如图, 在 $\triangle ABC$ 中, 点 $E,F$ 分别为边 $AC,AB$ 上的点, 且 $BE$ 与 $CF$ 交于 $G$ 点, 连接 $AG$ 并延长交 $BC$ 于点 $D$. 可以得到
\[\frac{GE}{GB} = \frac{AF}{FB} \cdot \frac{AF}{FB},~\frac{GF}{GC} = \frac{AE}{EC} \cdot \frac{BF}{AB}.\]
进一步可以得到
\[\frac{DB}{DC}=\frac{\, BF/AF \,}{\, CE/AE \,}, \frac{AG}{GD}=\frac{AF}{BF}+\frac{AE}{CE}, \]
即 Ceva 定理
\[\frac{AF}{FB} \cdot \frac{BD}{DC} \cdot \frac{CE}{EA} = 1,\]
及其扩展
\[ \frac{BG}{GE} \cdot \frac{EC}{CA} \cdot \frac{AF}{FB} = 1, \frac{CG}{GF} \cdot \frac{FB}{BA} \cdot \frac{AE}{EC} = 1. \]

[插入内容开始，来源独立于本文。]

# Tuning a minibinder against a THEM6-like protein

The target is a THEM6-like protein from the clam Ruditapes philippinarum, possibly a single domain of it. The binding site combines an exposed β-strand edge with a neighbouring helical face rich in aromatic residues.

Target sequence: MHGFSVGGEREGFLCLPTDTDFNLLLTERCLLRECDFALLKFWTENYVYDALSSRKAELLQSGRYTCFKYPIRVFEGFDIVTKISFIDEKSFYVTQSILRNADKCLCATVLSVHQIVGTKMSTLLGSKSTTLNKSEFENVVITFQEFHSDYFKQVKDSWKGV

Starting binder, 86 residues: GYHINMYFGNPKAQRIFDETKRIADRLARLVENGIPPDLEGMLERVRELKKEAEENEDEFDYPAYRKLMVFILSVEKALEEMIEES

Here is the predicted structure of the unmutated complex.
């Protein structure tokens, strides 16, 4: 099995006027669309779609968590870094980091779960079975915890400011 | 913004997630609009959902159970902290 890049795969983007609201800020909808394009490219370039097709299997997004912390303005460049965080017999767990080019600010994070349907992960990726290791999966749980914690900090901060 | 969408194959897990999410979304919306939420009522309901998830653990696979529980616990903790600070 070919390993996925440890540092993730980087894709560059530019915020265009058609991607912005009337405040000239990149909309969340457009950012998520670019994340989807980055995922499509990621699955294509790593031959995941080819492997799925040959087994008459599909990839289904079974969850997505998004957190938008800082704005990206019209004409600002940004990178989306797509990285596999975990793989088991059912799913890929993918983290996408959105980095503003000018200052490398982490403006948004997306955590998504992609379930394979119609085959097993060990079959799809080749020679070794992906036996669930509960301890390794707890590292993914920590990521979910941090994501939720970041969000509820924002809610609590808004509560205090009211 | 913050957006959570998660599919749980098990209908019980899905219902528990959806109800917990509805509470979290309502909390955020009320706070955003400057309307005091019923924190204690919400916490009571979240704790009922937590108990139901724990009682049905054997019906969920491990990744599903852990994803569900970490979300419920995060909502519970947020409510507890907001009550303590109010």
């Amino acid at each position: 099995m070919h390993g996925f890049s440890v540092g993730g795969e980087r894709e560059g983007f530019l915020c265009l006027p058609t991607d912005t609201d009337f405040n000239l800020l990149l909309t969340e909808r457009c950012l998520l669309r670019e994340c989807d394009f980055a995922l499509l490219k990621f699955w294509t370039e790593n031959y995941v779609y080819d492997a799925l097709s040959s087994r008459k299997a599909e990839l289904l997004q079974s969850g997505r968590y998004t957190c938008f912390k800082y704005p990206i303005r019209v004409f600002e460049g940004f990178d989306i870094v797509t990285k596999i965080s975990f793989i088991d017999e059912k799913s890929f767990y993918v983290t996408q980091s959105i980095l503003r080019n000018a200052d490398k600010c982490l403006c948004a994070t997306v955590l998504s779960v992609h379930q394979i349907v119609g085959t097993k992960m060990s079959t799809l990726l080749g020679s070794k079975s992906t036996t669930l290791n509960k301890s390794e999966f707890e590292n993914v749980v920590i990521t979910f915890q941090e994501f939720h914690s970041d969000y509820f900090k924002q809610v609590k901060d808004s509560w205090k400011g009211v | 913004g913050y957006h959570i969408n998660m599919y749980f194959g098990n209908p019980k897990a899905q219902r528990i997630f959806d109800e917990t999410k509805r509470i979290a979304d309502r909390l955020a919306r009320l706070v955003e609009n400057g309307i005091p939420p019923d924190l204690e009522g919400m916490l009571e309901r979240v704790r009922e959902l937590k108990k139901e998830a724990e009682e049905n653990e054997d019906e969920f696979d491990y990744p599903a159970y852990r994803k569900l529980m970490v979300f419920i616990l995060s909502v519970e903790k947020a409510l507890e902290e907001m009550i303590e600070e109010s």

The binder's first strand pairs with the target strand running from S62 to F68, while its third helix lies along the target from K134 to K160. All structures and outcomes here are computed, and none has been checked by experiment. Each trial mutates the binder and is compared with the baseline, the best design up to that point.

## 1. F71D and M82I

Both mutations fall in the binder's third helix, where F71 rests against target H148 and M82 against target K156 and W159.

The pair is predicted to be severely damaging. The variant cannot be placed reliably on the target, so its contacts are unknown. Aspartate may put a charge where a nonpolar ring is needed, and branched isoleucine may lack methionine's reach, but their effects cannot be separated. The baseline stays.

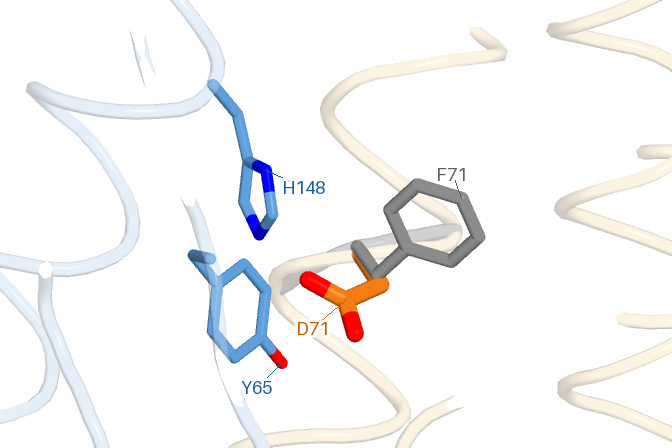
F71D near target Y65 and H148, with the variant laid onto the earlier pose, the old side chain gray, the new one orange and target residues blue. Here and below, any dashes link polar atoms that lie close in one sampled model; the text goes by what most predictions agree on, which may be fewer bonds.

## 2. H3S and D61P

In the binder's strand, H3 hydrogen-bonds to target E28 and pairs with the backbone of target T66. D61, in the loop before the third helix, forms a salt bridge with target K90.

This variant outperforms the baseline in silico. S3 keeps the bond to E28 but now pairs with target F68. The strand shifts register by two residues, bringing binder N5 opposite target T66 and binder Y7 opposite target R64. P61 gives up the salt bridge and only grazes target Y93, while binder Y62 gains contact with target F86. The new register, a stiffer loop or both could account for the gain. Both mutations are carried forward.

证 过 $E$ 作 $CF$ 的平行线交 $AB$ 于点 $H$.
\[ \frac{BG}{GE} = \frac{BF}{FH} = \frac{BF}{FA \cdot EC/CA} = \frac{BF}{FA} \cdot \frac{AC}{CE}, \]
即
\[ \frac{BG}{GE} \cdot \frac{EC}{CA} \cdot \frac{AF}{FB} = 1. \]
同理
\[ \frac{CG}{GF} \cdot \frac{FB}{BA} \cdot \frac{AE}{EC} = 1. \]
注意到
\[ \frac{BG}{GE} \cdot \frac{EA}{AC} \cdot \frac{CD}{DB} = 1, \]
则
\[ \frac{EC}{CA} \cdot \frac{AF}{FB} = \frac{EA}{AC} \cdot \frac{CD}{DB}, \]
即 Ceva 定理
\[ \frac{AF}{FB} \cdot \frac{BD}{DC} \cdot \frac{CE}{EA} = 1. \]
另外同理可得
\[\frac{AG}{GD} \cdot \frac{DB}{BC} \cdot \frac{CE}{EA} = 1 \]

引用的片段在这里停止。